Sometimes it’s easy to forget that a share of stock is a piece of ownership of a business… a business that was created by people who poured their blood, sweat and tears into it.
Some of these businesses are still run by the person who started the company or their family.
While most executives work hard, it’s tough to find someone who works harder than an entrepreneur. And even though they may now be CEOs of publicly traded companies, these founders are still entrepreneurs.
No one cares more about their business or their shareholders than the founders of companies.
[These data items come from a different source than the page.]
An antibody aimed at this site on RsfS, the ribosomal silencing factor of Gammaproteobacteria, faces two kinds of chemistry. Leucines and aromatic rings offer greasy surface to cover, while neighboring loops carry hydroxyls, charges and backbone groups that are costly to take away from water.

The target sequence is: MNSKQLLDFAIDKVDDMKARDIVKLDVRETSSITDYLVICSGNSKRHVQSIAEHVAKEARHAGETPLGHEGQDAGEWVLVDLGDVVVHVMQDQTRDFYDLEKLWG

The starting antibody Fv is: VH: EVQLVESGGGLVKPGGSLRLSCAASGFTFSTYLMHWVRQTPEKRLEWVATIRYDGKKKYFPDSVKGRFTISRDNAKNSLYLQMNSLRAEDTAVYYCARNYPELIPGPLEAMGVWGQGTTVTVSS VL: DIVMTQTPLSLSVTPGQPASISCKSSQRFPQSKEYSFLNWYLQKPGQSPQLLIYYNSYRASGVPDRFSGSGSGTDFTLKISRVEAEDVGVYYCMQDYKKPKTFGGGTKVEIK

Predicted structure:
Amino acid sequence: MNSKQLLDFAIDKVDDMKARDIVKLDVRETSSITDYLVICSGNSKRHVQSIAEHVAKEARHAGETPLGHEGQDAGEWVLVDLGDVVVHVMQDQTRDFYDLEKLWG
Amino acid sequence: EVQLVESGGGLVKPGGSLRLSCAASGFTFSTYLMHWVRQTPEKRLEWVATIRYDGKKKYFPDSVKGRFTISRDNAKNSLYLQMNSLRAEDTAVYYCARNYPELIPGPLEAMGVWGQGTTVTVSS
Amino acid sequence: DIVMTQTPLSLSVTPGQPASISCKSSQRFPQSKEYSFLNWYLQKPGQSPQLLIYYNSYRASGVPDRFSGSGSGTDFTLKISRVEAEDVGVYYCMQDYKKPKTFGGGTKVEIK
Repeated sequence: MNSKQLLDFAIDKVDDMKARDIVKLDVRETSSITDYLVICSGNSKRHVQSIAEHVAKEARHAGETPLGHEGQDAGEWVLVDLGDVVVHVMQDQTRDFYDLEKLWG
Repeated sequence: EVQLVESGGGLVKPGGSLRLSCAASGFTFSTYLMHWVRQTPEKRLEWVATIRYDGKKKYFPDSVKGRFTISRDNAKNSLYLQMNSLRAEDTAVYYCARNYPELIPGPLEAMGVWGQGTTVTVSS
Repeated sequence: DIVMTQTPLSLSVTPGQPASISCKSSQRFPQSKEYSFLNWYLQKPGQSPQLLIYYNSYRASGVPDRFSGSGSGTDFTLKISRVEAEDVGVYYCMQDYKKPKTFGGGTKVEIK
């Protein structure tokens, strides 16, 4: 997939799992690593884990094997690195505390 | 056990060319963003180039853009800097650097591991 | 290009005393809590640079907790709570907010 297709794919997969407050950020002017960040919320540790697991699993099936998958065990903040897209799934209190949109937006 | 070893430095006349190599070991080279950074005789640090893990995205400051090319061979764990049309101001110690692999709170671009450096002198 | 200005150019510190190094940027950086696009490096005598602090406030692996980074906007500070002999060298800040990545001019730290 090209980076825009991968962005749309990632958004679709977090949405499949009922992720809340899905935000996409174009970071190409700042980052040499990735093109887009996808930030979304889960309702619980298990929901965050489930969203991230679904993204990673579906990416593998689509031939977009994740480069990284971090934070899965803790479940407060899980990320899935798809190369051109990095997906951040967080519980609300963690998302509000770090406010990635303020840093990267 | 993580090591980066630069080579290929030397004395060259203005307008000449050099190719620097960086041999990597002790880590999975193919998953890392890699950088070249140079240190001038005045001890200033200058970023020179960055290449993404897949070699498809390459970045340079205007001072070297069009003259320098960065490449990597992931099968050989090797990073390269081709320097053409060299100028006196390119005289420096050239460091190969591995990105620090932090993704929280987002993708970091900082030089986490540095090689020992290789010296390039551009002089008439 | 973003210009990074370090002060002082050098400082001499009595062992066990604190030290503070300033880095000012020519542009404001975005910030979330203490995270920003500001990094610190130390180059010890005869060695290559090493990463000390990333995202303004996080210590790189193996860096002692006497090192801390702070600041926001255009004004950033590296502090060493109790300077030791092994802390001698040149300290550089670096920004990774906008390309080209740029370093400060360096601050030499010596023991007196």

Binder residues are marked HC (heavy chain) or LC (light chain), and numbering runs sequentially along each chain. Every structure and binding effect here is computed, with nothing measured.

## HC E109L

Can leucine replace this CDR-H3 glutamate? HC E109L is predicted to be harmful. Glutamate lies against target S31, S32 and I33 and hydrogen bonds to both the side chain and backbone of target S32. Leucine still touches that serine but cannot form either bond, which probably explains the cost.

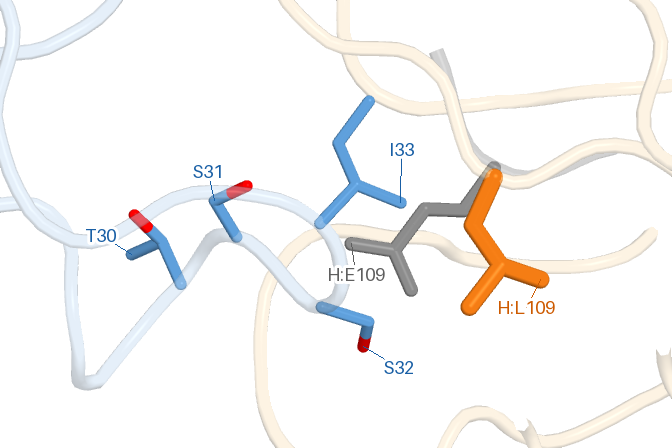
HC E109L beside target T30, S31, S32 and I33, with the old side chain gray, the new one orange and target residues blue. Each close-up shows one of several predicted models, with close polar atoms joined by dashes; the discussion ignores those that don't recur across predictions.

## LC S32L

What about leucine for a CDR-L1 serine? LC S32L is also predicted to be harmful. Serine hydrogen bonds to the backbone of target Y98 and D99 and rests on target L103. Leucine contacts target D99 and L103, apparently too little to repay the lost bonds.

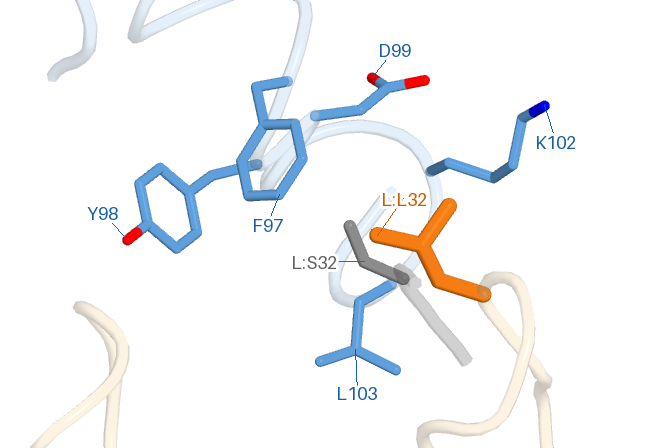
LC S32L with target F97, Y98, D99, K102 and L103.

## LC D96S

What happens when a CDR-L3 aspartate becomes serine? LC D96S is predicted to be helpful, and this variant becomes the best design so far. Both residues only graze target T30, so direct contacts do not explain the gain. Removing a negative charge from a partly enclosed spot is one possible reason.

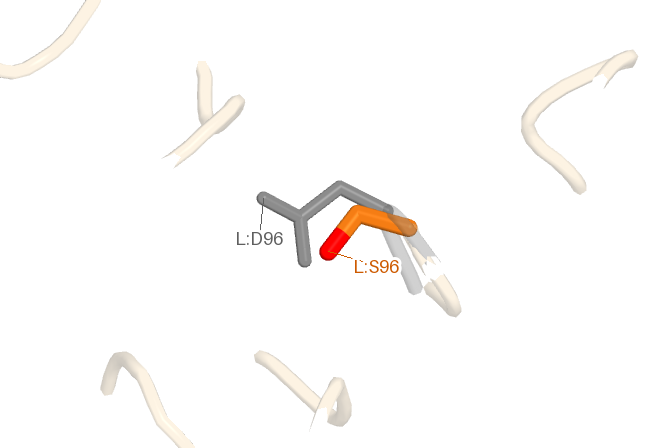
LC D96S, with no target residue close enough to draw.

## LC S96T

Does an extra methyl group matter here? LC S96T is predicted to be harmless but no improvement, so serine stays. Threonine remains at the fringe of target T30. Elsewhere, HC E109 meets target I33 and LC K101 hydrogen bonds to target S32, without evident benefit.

After all, the founder and their family are usually large shareholders, so their interests are aligned with those of other stakeholders.
It’s one of the reasons that you’ll often find that companies run by founders or their families pay dividends.
After all, a CEO keeps more of his money if his compensation comes in the form of a dividend versus salary.
If a CEO earns $1 million in salary, the tax rate will be 39.6%.
However, if instead the CEO earns $1 million in dividends, the tax rate will be 23.8%, a difference of nearly 16%. That’s a meaningful amount of cash that the CEO can keep…
As a result, companies run or controlled by founders and their families typically sport a yield more than five times higher than that of the typical dividend payer.
Mercury General (NYSE: MCY) is an example. It yields 4.4%, and its founder, George Joseph, and his family own 18.8 million shares, or 34% of the company.
Those 18.8 million shares translate into nearly $47 million a year in dividend income.
I’m sure Mr. Joseph would like to know whether his dividends are safe.
Let’s take a look…
Mercury General has raised its dividend for 30 years in a row. That’s an impressive track record.
If the company did not raise the dividend in any given year, I assume Joseph and his family would not be pleased, and the CEO would be looking for a new job.